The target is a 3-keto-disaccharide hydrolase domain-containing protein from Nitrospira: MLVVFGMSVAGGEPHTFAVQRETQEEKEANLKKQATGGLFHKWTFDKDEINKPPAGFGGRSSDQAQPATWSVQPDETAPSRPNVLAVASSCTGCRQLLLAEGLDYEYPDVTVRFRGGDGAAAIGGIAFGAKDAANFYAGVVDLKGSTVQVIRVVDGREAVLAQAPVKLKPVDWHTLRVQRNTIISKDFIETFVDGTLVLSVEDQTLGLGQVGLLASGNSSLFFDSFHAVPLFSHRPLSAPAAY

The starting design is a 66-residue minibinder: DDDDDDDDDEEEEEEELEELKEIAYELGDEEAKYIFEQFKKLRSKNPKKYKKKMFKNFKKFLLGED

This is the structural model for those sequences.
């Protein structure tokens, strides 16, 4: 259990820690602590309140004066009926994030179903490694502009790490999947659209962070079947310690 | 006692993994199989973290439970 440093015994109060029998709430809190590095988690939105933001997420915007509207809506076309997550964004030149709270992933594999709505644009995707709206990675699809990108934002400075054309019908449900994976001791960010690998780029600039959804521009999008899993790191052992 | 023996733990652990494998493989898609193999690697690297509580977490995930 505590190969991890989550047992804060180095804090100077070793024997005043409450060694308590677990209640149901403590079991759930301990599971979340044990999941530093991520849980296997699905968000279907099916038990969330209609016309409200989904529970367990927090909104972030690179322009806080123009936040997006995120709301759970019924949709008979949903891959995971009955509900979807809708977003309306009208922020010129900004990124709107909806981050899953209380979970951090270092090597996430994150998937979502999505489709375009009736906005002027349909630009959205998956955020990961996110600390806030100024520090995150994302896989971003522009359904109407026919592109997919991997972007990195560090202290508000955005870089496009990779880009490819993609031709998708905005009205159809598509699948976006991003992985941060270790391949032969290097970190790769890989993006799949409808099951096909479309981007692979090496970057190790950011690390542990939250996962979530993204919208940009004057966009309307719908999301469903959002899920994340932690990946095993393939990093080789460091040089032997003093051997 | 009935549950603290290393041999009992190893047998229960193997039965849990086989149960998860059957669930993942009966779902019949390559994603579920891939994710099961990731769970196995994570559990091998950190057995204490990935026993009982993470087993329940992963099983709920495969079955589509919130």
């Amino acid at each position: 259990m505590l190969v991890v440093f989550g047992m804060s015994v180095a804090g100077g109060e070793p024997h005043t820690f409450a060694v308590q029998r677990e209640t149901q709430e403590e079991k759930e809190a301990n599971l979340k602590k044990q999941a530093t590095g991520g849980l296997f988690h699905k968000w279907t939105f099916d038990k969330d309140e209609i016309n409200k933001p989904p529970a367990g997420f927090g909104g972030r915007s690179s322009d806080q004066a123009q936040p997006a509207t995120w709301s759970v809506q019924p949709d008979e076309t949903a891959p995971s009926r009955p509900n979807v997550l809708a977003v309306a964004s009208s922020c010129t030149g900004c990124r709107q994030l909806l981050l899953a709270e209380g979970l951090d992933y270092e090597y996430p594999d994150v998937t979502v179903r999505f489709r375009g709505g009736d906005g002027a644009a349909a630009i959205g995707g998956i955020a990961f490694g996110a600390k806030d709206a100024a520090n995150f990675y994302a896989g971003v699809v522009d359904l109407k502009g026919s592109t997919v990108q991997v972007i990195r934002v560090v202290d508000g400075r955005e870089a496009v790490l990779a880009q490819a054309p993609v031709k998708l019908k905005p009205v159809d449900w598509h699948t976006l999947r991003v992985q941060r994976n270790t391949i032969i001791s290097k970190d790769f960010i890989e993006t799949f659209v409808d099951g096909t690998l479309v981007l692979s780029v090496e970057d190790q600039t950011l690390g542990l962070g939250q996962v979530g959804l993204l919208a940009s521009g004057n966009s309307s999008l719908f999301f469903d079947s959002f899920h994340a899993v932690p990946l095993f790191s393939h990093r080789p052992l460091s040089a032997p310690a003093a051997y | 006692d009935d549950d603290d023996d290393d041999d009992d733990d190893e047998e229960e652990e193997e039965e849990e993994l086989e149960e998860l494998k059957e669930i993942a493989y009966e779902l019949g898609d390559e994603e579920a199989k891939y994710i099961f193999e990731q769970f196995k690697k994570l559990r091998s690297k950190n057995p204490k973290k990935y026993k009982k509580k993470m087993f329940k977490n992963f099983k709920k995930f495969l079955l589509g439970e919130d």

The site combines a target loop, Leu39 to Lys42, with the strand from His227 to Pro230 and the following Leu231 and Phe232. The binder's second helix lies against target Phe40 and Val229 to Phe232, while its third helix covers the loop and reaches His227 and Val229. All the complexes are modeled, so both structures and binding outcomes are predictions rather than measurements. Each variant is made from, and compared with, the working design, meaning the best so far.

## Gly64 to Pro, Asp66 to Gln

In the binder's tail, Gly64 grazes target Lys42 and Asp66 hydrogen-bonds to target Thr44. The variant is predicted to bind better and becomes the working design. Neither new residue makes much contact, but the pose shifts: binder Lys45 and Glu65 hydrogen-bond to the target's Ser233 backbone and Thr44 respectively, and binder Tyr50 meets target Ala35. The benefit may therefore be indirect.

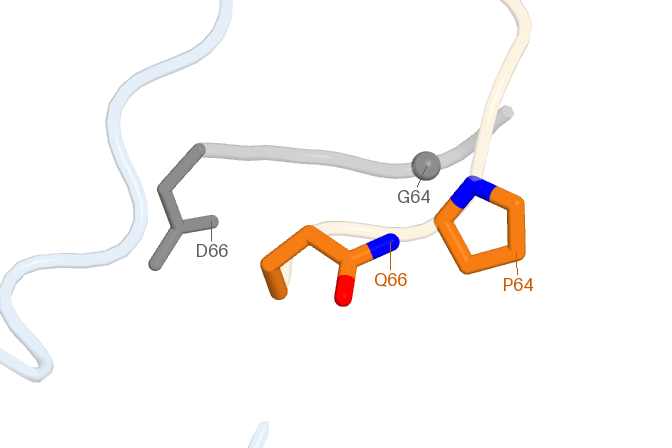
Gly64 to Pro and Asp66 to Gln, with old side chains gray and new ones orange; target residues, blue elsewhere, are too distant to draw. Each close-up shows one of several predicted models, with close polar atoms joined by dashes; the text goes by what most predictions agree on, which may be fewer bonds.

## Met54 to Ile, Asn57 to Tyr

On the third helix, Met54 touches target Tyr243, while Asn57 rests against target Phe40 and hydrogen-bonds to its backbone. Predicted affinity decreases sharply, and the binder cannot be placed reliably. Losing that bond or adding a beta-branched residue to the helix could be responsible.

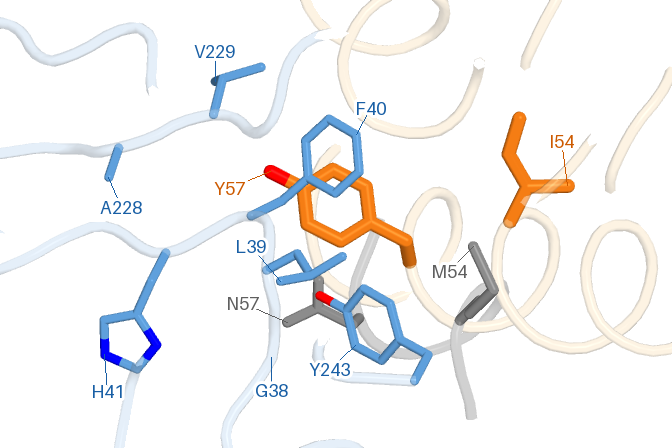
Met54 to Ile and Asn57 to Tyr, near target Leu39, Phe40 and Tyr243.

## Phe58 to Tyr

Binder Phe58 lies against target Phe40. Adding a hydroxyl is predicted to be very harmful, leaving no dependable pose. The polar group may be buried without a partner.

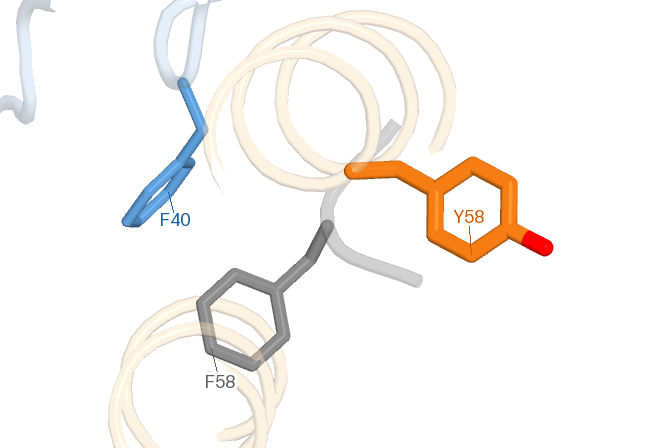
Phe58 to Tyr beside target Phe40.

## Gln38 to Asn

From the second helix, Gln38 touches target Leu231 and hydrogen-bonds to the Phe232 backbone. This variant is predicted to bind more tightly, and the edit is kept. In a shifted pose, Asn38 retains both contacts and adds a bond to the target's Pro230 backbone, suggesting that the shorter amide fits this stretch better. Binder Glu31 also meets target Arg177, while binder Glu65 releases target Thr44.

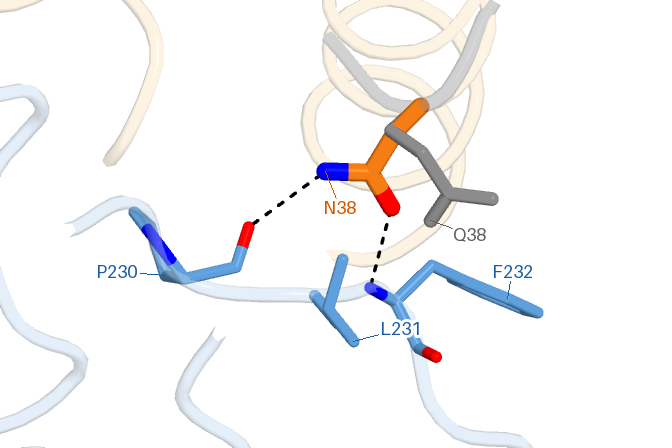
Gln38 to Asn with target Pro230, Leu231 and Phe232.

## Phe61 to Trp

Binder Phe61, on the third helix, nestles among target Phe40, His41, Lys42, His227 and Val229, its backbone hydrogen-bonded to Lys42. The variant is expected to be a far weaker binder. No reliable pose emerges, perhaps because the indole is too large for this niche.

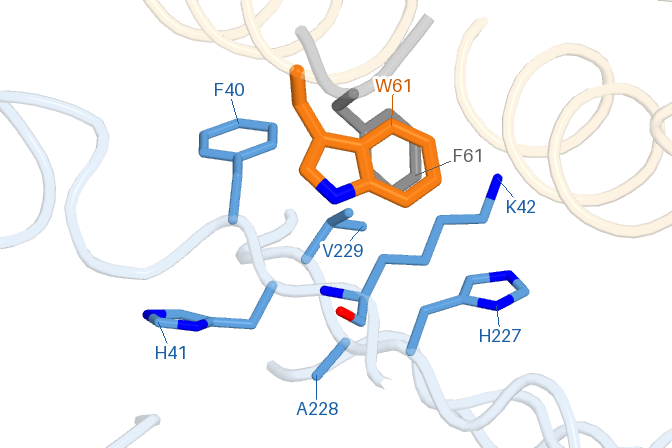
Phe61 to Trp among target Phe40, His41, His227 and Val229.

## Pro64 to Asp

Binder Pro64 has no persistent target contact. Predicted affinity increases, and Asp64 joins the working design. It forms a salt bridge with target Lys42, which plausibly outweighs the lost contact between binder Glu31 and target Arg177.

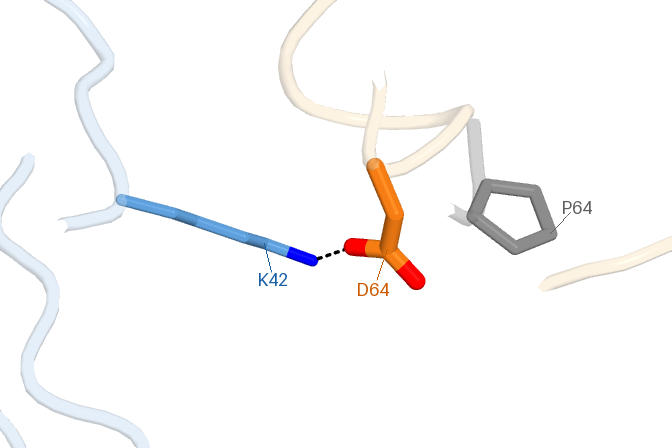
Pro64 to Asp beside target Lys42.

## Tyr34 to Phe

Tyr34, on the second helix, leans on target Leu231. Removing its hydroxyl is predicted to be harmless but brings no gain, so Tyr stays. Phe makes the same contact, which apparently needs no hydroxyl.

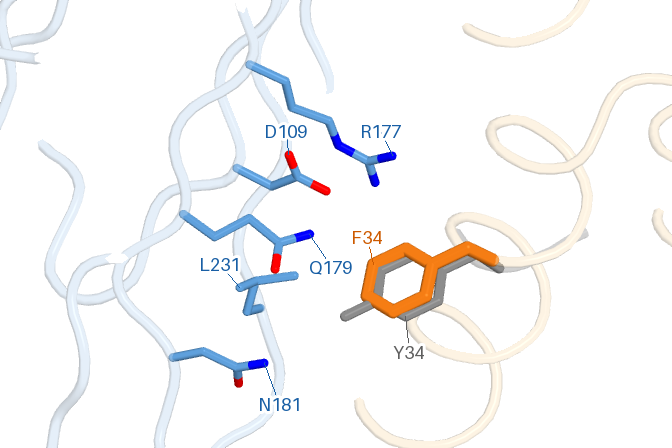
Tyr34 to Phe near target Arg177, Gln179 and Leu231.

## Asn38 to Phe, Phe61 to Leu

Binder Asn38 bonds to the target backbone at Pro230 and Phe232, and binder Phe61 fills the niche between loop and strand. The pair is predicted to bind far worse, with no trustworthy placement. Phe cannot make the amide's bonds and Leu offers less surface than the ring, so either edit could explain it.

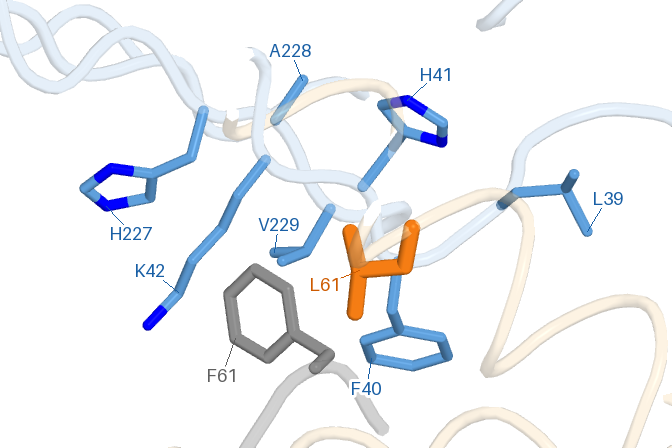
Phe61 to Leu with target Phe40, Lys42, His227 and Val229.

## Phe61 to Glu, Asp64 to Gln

- EXERCISE INSTRUCTIONS: Each record must appear again exactly as written above, without its pictures.

- EXERCISE SOLUTION:
The target is a 3-keto-disaccharide hydrolase domain-containing protein from Nitrospira: MLVVFGMSVAGGEPHTFAVQRETQEEKEANLKKQATGGLFHKWTFDKDEINKPPAGFGGRSSDQAQPATWSVQPDETAPSRPNVLAVASSCTGCRQLLLAEGLDYEYPDVTVRFRGGDGAAAIGGIAFGAKDAANFYAGVVDLKGSTVQVIRVVDGREAVLAQAPVKLKPVDWHTLRVQRNTIISKDFIETFVDGTLVLSVEDQTLGLGQVGLLASGNSSLFFDSFHAVPLFSHRPLSAPAAY

The starting design is a 66-residue minibinder: DDDDDDDDDEEEEEEELEELKEIAYELGDEEAKYIFEQFKKLRSKNPKKYKKKMFKNFKKFLLGED

This is the structural model for those sequences.
């Protein structure tokens, strides 16, 4: 259990820690602590309140004066009926994030179903490694502009790490999947659209962070079947310690 | 006692993994199989973290439970 440093015994109060029998709430809190590095988690939105933001997420915007509207809506076309997550964004030149709270992933594999709505644009995707709206990675699809990108934002400075054309019908449900994976001791960010690998780029600039959804521009999008899993790191052992 | 023996733990652990494998493989898609193999690697690297509580977490995930 505590190969991890989550047992804060180095804090100077070793024997005043409450060694308590677990209640149901403590079991759930301990599971979340044990999941530093991520849980296997699905968000279907099916038990969330209609016309409200989904529970367990927090909104972030690179322009806080123009936040997006995120709301759970019924949709008979949903891959995971009955509900979807809708977003309306009208922020010129900004990124709107909806981050899953209380979970951090270092090597996430994150998937979502999505489709375009009736906005002027349909630009959205998956955020990961996110600390806030100024520090995150994302896989971003522009359904109407026919592109997919991997972007990195560090202290508000955005870089496009990779880009490819993609031709998708905005009205159809598509699948976006991003992985941060270790391949032969290097970190790769890989993006799949409808099951096909479309981007692979090496970057190790950011690390542990939250996962979530993204919208940009004057966009309307719908999301469903959002899920994340932690990946095993393939990093080789460091040089032997003093051997 | 009935549950603290290393041999009992190893047998229960193997039965849990086989149960998860059957669930993942009966779902019949390559994603579920891939994710099961990731769970196995994570559990091998950190057995204490990935026993009982993470087993329940992963099983709920495969079955589509919130």
């Amino acid at each position: 259990m505590l190969v991890v440093f989550g047992m804060s015994v180095a804090g100077g109060e070793p024997h005043t820690f409450a060694v308590q029998r677990e209640t149901q709430e403590e079991k759930e809190a301990n599971l979340k602590k044990q999941a530093t590095g991520g849980l296997f988690h699905k968000w279907t939105f099916d038990k969330d309140e209609i016309n409200k933001p989904p529970a367990g997420f927090g909104g972030r915007s690179s322009d806080q004066a123009q936040p997006a509207t995120w709301s759970v809506q019924p949709d008979e076309t949903a891959p995971s009926r009955p509900n979807v997550l809708a977003v309306a964004s009208s922020c010129t030149g900004c990124r709107q994030l909806l981050l899953a709270e209380g979970l951090d992933y270092e090597y996430p594999d994150v998937t979502v179903r999505f489709r375009g709505g009736d906005g002027a644009a349909a630009i959205g995707g998956i955020a990961f490694g996110a600390k806030d709206a100024a520090n995150f990675y994302a896989g971003v699809v522009d359904l109407k502009g026919s592109t997919v990108q991997v972007i990195r934002v560090v202290d508000g400075r955005e870089a496009v790490l990779a880009q490819a054309p993609v031709k998708l019908k905005p009205v159809d449900w598509h699948t976006l999947r991003v992985q941060r994976n270790t391949i032969i001791s290097k970190d790769f960010i890989e993006t799949f659209v409808d099951g096909t690998l479309v981007l692979s780029v090496e970057d190790q600039t950011l690390g542990l962070g939250q996962v979530g959804l993204l919208a940009s521009g004057n966009s309307s999008l719908f999301f469903d079947s959002f899920h994340a899993v932690p990946l095993f790191s393939h990093r080789p052992l460091s040089a032997p310690a003093a051997y | 006692d009935d549950d603290d023996d290393d041999d009992d733990d190893e047998e229960e652990e193997e039965e849990e993994l086989e149960e998860l494998k059957e669930i993942a493989y009966e779902l019949g898609d390559e994603e579920a199989k891939y994710i099961f193999e990731q769970f196995k690697k994570l559990r091998s690297k950190n057995p204490k973290k990935y026993k009982k509580k993470m087993f329940k977490n992963f099983k709920k995930f495969l079955l589509g439970e919130d």

The site combines a target loop, Leu39 to Lys42, with the strand from His227 to Pro230 and the following Leu231 and Phe232. The binder's second helix lies against target Phe40 and Val229 to Phe232, while its third helix covers the loop and reaches His227 and Val229. All the complexes are modeled, so both structures and binding outcomes are predictions rather than measurements. Each variant is made from, and compared with, the working design, meaning the best so far.

## Gly64 to Pro, Asp66 to Gln

In the binder's tail, Gly64 grazes target Lys42 and Asp66 hydrogen-bonds to target Thr44. The variant is predicted to bind better and becomes the working design. Neither new residue makes much contact, but the pose shifts: binder Lys45 and Glu65 hydrogen-bond to the target's Ser233 backbone and Thr44 respectively, and binder Tyr50 meets target Ala35. The benefit may therefore be indirect.

Gly64 to Pro and Asp66 to Gln, with old side chains gray and new ones orange; target residues, blue elsewhere, are too distant to draw. Each close-up shows one of several predicted models, with close polar atoms joined by dashes; the text goes by what most predictions agree on, which may be fewer bonds.

## Met54 to Ile, Asn57 to Tyr

On the third helix, Met54 touches target Tyr243, while Asn57 rests against target Phe40 and hydrogen-bonds to its backbone. Predicted affinity decreases sharply, and the binder cannot be placed reliably. Losing that bond or adding a beta-branched residue to the helix could be responsible.

Met54 to Ile and Asn57 to Tyr, near target Leu39, Phe40 and Tyr243.

## Phe58 to Tyr

Binder Phe58 lies against target Phe40. Adding a hydroxyl is predicted to be very harmful, leaving no dependable pose. The polar group may be buried without a partner.

Phe58 to Tyr beside target Phe40.

## Gln38 to Asn

From the second helix, Gln38 touches target Leu231 and hydrogen-bonds to the Phe232 backbone. This variant is predicted to bind more tightly, and the edit is kept. In a shifted pose, Asn38 retains both contacts and adds a bond to the target's Pro230 backbone, suggesting that the shorter amide fits this stretch better. Binder Glu31 also meets target Arg177, while binder Glu65 releases target Thr44.

Gln38 to Asn with target Pro230, Leu231 and Phe232.

## Phe61 to Trp

Binder Phe61, on the third helix, nestles among target Phe40, His41, Lys42, His227 and Val229, its backbone hydrogen-bonded to Lys42. The variant is expected to be a far weaker binder. No reliable pose emerges, perhaps because the indole is too large for this niche.

Phe61 to Trp among target Phe40, His41, His227 and Val229.

## Pro64 to Asp

Binder Pro64 has no persistent target contact. Predicted affinity increases, and Asp64 joins the working design. It forms a salt bridge with target Lys42, which plausibly outweighs the lost contact between binder Glu31 and target Arg177.

Pro64 to Asp beside target Lys42.

## Tyr34 to Phe

Tyr34, on the second helix, leans on target Leu231. Removing its hydroxyl is predicted to be harmless but brings no gain, so Tyr stays. Phe makes the same contact, which apparently needs no hydroxyl.

Tyr34 to Phe near target Arg177, Gln179 and Leu231.

## Asn38 to Phe, Phe61 to Leu

Binder Asn38 bonds to the target backbone at Pro230 and Phe232, and binder Phe61 fills the niche between loop and strand. The pair is predicted to bind far worse, with no trustworthy placement. Phe cannot make the amide's bonds and Leu offers less surface than the ring, so either edit could explain it.

Phe61 to Leu with target Phe40, Lys42, His227 and Val229.

## Phe61 to Glu, Asp64 to Gln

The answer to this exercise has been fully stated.